WHAT YOU NEED TO DO
Make a verbatim copy of the entries below; pictures stay out.

BEGIN INFORMATION GIVEN

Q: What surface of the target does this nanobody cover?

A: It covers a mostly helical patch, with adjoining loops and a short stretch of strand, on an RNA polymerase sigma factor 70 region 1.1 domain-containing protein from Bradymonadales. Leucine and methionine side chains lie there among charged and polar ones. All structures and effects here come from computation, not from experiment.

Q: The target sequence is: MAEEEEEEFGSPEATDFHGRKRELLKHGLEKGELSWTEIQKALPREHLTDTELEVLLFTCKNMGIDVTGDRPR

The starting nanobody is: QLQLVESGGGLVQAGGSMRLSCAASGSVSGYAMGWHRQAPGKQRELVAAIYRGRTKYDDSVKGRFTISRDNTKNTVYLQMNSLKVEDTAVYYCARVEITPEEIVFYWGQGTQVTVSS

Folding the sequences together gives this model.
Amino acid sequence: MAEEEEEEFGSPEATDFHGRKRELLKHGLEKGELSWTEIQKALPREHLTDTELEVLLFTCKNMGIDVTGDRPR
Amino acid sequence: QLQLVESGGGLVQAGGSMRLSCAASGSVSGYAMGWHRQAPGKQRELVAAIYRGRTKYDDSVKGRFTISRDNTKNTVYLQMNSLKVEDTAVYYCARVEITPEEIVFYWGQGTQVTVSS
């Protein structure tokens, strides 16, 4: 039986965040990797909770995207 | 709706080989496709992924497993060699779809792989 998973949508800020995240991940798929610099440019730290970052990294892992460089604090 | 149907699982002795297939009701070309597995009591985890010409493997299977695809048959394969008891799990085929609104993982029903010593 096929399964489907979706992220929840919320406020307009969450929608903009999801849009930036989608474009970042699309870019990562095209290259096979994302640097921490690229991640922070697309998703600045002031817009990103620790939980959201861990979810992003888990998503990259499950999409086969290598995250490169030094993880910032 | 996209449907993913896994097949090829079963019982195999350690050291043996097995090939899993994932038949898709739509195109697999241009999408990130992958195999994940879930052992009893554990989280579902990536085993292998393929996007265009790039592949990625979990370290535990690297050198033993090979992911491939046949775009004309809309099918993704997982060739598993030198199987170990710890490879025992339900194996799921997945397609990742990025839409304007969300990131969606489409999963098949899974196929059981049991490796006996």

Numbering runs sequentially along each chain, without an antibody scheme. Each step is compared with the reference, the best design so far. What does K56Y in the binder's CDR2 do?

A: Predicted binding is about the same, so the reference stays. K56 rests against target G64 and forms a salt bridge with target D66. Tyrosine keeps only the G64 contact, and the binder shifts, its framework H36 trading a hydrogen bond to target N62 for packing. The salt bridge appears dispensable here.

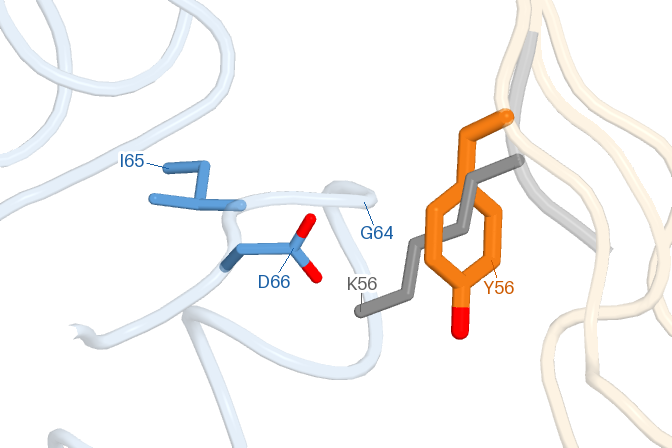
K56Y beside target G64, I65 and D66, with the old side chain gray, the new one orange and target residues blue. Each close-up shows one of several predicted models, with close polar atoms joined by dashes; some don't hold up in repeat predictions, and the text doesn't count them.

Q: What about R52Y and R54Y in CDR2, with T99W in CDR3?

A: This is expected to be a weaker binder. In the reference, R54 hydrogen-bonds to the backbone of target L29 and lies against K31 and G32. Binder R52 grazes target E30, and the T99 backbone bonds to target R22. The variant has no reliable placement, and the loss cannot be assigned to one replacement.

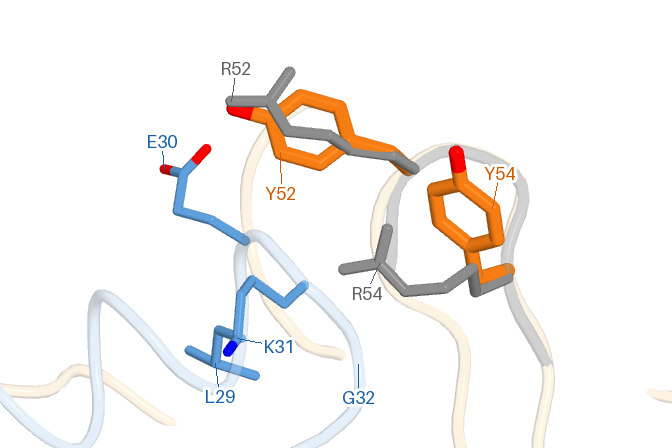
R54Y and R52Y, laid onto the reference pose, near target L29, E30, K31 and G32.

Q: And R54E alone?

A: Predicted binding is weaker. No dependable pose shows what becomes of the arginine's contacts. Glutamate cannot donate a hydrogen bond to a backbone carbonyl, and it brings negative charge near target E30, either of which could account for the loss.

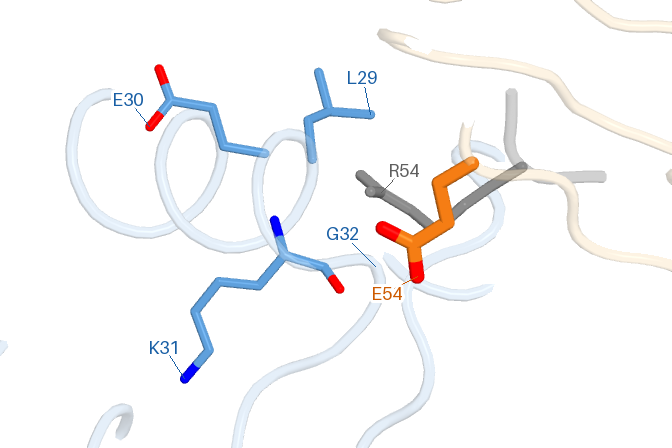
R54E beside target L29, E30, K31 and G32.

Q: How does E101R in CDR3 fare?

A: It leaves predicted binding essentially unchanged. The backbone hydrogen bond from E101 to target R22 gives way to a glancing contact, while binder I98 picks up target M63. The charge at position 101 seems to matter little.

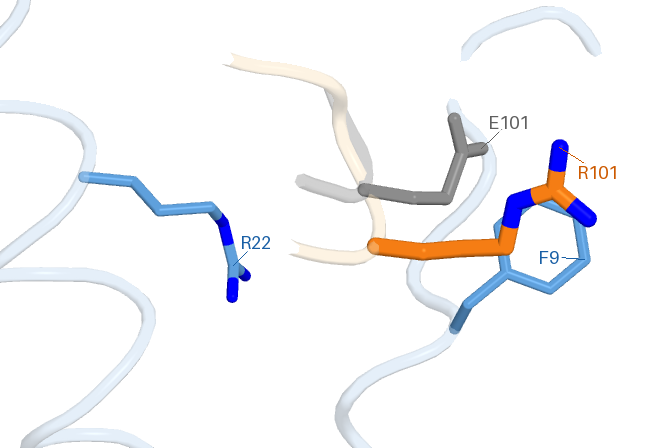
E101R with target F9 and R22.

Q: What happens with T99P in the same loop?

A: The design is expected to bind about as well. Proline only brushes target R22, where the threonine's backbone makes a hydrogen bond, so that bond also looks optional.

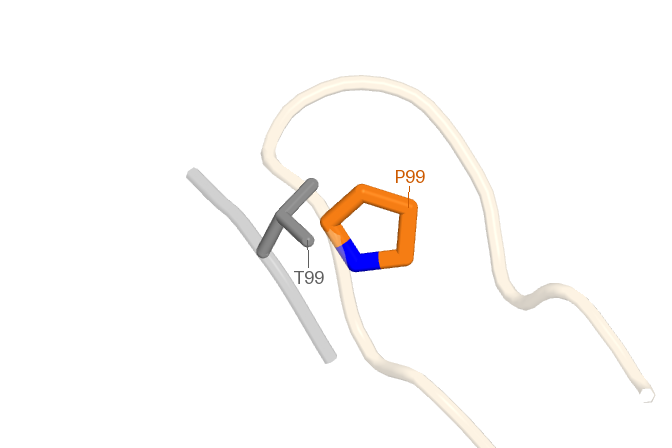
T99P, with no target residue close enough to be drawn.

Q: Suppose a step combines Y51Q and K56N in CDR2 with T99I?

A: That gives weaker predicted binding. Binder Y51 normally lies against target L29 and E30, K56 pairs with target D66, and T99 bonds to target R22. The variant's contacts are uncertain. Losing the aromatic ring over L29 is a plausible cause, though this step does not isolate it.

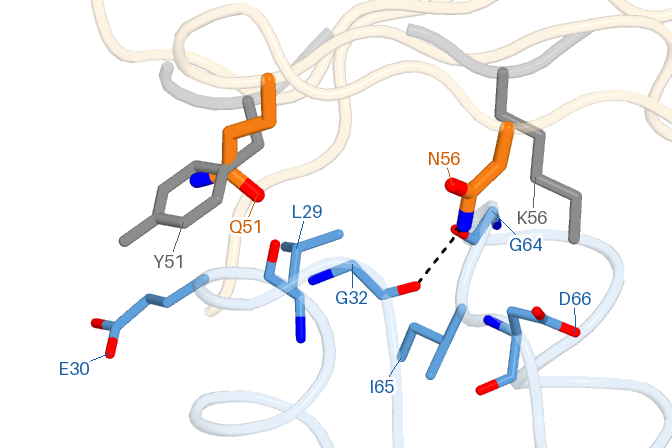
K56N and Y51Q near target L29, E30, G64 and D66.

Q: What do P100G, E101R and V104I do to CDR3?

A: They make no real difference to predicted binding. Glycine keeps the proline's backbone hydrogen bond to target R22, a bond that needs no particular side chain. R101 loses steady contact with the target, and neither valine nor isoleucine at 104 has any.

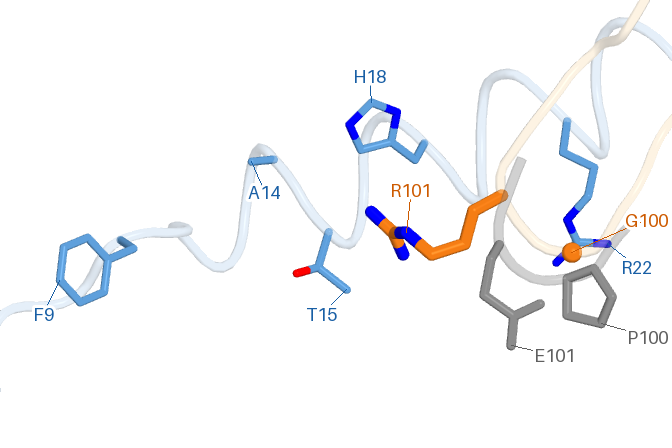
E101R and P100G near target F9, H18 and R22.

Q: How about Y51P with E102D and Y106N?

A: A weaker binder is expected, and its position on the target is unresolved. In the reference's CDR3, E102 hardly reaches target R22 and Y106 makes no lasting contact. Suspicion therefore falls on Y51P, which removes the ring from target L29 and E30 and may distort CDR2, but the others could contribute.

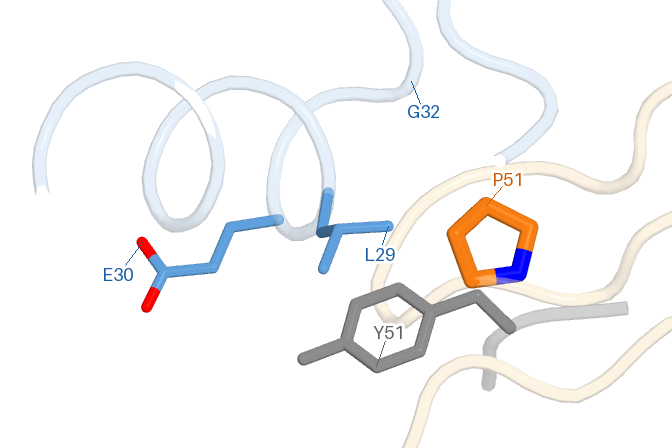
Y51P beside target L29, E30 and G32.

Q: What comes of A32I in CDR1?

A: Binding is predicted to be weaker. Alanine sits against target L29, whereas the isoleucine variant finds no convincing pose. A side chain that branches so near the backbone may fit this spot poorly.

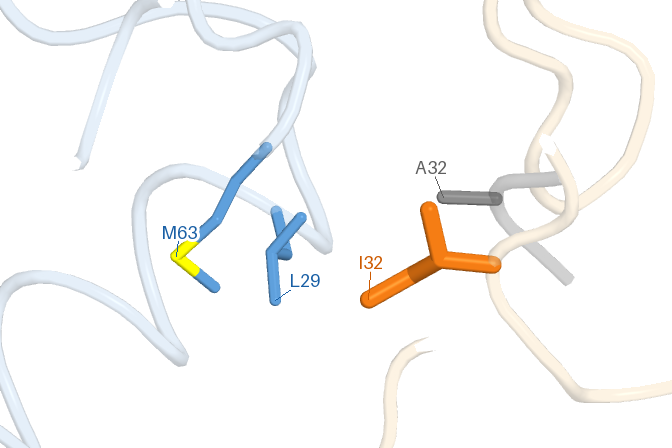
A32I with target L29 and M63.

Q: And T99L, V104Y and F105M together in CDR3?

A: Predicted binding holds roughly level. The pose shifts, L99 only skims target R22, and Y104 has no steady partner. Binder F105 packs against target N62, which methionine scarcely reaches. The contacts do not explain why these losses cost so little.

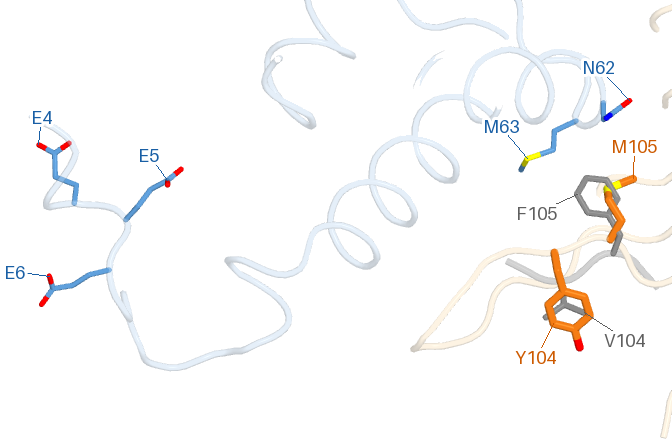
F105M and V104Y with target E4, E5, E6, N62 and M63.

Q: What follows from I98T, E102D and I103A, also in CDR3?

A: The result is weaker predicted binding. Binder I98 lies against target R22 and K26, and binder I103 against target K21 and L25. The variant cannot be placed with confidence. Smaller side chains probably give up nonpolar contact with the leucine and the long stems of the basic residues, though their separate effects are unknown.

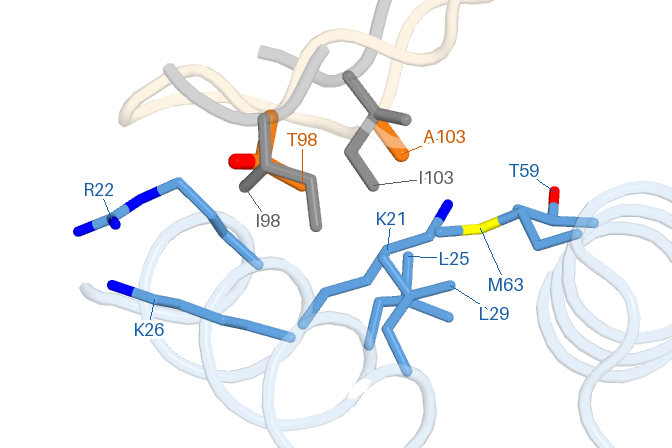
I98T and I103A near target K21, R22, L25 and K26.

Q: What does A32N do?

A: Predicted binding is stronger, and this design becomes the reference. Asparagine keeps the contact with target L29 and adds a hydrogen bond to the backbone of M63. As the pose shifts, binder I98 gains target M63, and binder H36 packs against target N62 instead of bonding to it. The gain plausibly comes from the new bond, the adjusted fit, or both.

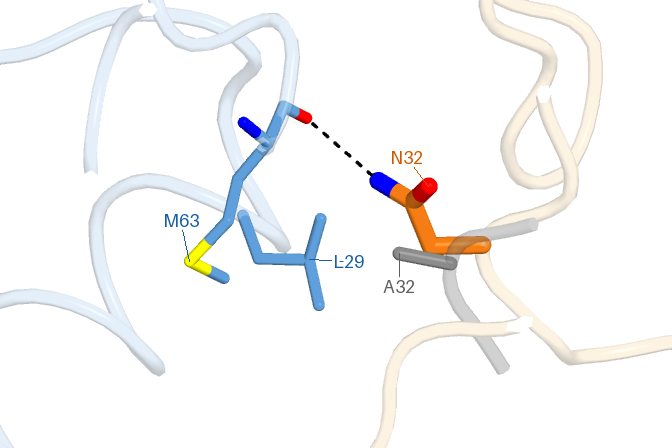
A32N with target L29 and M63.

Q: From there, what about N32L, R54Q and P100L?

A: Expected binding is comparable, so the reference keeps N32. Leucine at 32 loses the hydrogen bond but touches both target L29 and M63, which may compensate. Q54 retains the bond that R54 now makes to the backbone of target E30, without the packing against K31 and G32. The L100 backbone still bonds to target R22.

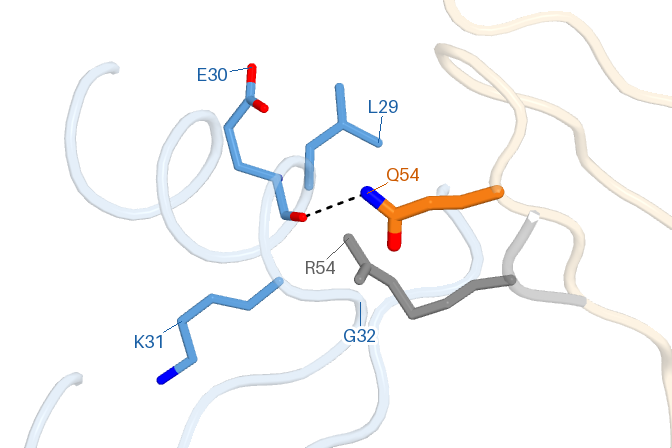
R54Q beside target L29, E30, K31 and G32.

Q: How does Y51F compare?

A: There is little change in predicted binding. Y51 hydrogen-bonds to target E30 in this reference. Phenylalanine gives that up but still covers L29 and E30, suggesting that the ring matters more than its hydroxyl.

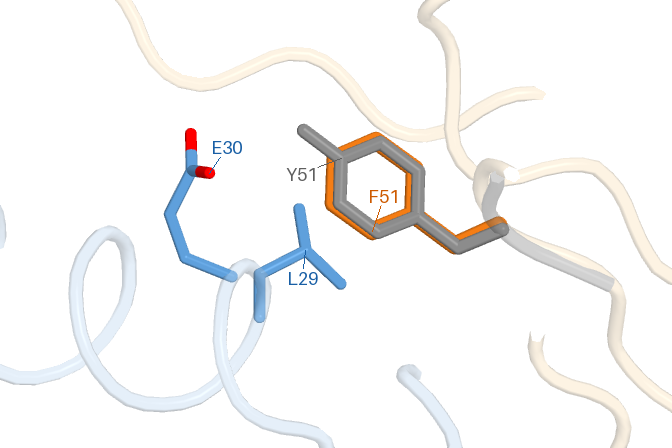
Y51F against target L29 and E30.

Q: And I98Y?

END INFORMATION GIVEN

ANSWER SECTION
Q: What surface of the target does this nanobody cover?

A: It covers a mostly helical patch, with adjoining loops and a short stretch of strand, on an RNA polymerase sigma factor 70 region 1.1 domain-containing protein from Bradymonadales. Leucine and methionine side chains lie there among charged and polar ones. All structures and effects here come from computation, not from experiment.

Q: The target sequence is: MAEEEEEEFGSPEATDFHGRKRELLKHGLEKGELSWTEIQKALPREHLTDTELEVLLFTCKNMGIDVTGDRPR

The starting nanobody is: QLQLVESGGGLVQAGGSMRLSCAASGSVSGYAMGWHRQAPGKQRELVAAIYRGRTKYDDSVKGRFTISRDNTKNTVYLQMNSLKVEDTAVYYCARVEITPEEIVFYWGQGTQVTVSS

Folding the sequences together gives this model.
Amino acid sequence: MAEEEEEEFGSPEATDFHGRKRELLKHGLEKGELSWTEIQKALPREHLTDTELEVLLFTCKNMGIDVTGDRPR
Amino acid sequence: QLQLVESGGGLVQAGGSMRLSCAASGSVSGYAMGWHRQAPGKQRELVAAIYRGRTKYDDSVKGRFTISRDNTKNTVYLQMNSLKVEDTAVYYCARVEITPEEIVFYWGQGTQVTVSS
């Protein structure tokens, strides 16, 4: 039986965040990797909770995207 | 709706080989496709992924497993060699779809792989 998973949508800020995240991940798929610099440019730290970052990294892992460089604090 | 149907699982002795297939009701070309597995009591985890010409493997299977695809048959394969008891799990085929609104993982029903010593 096929399964489907979706992220929840919320406020307009969450929608903009999801849009930036989608474009970042699309870019990562095209290259096979994302640097921490690229991640922070697309998703600045002031817009990103620790939980959201861990979810992003888990998503990259499950999409086969290598995250490169030094993880910032 | 996209449907993913896994097949090829079963019982195999350690050291043996097995090939899993994932038949898709739509195109697999241009999408990130992958195999994940879930052992009893554990989280579902990536085993292998393929996007265009790039592949990625979990370290535990690297050198033993090979992911491939046949775009004309809309099918993704997982060739598993030198199987170990710890490879025992339900194996799921997945397609990742990025839409304007969300990131969606489409999963098949899974196929059981049991490796006996």

Numbering runs sequentially along each chain, without an antibody scheme. Each step is compared with the reference, the best design so far. What does K56Y in the binder's CDR2 do?

A: Predicted binding is about the same, so the reference stays. K56 rests against target G64 and forms a salt bridge with target D66. Tyrosine keeps only the G64 contact, and the binder shifts, its framework H36 trading a hydrogen bond to target N62 for packing. The salt bridge appears dispensable here.

K56Y beside target G64, I65 and D66, with the old side chain gray, the new one orange and target residues blue. Each close-up shows one of several predicted models, with close polar atoms joined by dashes; some don't hold up in repeat predictions, and the text doesn't count them.

Q: What about R52Y and R54Y in CDR2, with T99W in CDR3?

A: This is expected to be a weaker binder. In the reference, R54 hydrogen-bonds to the backbone of target L29 and lies against K31 and G32. Binder R52 grazes target E30, and the T99 backbone bonds to target R22. The variant has no reliable placement, and the loss cannot be assigned to one replacement.

R54Y and R52Y, laid onto the reference pose, near target L29, E30, K31 and G32.

Q: And R54E alone?

A: Predicted binding is weaker. No dependable pose shows what becomes of the arginine's contacts. Glutamate cannot donate a hydrogen bond to a backbone carbonyl, and it brings negative charge near target E30, either of which could account for the loss.

R54E beside target L29, E30, K31 and G32.

Q: How does E101R in CDR3 fare?

A: It leaves predicted binding essentially unchanged. The backbone hydrogen bond from E101 to target R22 gives way to a glancing contact, while binder I98 picks up target M63. The charge at position 101 seems to matter little.

E101R with target F9 and R22.

Q: What happens with T99P in the same loop?

A: The design is expected to bind about as well. Proline only brushes target R22, where the threonine's backbone makes a hydrogen bond, so that bond also looks optional.

T99P, with no target residue close enough to be drawn.

Q: Suppose a step combines Y51Q and K56N in CDR2 with T99I?

A: That gives weaker predicted binding. Binder Y51 normally lies against target L29 and E30, K56 pairs with target D66, and T99 bonds to target R22. The variant's contacts are uncertain. Losing the aromatic ring over L29 is a plausible cause, though this step does not isolate it.

K56N and Y51Q near target L29, E30, G64 and D66.

Q: What do P100G, E101R and V104I do to CDR3?

A: They make no real difference to predicted binding. Glycine keeps the proline's backbone hydrogen bond to target R22, a bond that needs no particular side chain. R101 loses steady contact with the target, and neither valine nor isoleucine at 104 has any.

E101R and P100G near target F9, H18 and R22.

Q: How about Y51P with E102D and Y106N?

A: A weaker binder is expected, and its position on the target is unresolved. In the reference's CDR3, E102 hardly reaches target R22 and Y106 makes no lasting contact. Suspicion therefore falls on Y51P, which removes the ring from target L29 and E30 and may distort CDR2, but the others could contribute.

Y51P beside target L29, E30 and G32.

Q: What comes of A32I in CDR1?

A: Binding is predicted to be weaker. Alanine sits against target L29, whereas the isoleucine variant finds no convincing pose. A side chain that branches so near the backbone may fit this spot poorly.

A32I with target L29 and M63.

Q: And T99L, V104Y and F105M together in CDR3?

A: Predicted binding holds roughly level. The pose shifts, L99 only skims target R22, and Y104 has no steady partner. Binder F105 packs against target N62, which methionine scarcely reaches. The contacts do not explain why these losses cost so little.

F105M and V104Y with target E4, E5, E6, N62 and M63.

Q: What follows from I98T, E102D and I103A, also in CDR3?

A: The result is weaker predicted binding. Binder I98 lies against target R22 and K26, and binder I103 against target K21 and L25. The variant cannot be placed with confidence. Smaller side chains probably give up nonpolar contact with the leucine and the long stems of the basic residues, though their separate effects are unknown.

I98T and I103A near target K21, R22, L25 and K26.

Q: What does A32N do?

A: Predicted binding is stronger, and this design becomes the reference. Asparagine keeps the contact with target L29 and adds a hydrogen bond to the backbone of M63. As the pose shifts, binder I98 gains target M63, and binder H36 packs against target N62 instead of bonding to it. The gain plausibly comes from the new bond, the adjusted fit, or both.

A32N with target L29 and M63.

Q: From there, what about N32L, R54Q and P100L?

A: Expected binding is comparable, so the reference keeps N32. Leucine at 32 loses the hydrogen bond but touches both target L29 and M63, which may compensate. Q54 retains the bond that R54 now makes to the backbone of target E30, without the packing against K31 and G32. The L100 backbone still bonds to target R22.

R54Q beside target L29, E30, K31 and G32.

Q: How does Y51F compare?

A: There is little change in predicted binding. Y51 hydrogen-bonds to target E30 in this reference. Phenylalanine gives that up but still covers L29 and E30, suggesting that the ring matters more than its hydroxyl.

Y51F against target L29 and E30.

Q: And I98Y?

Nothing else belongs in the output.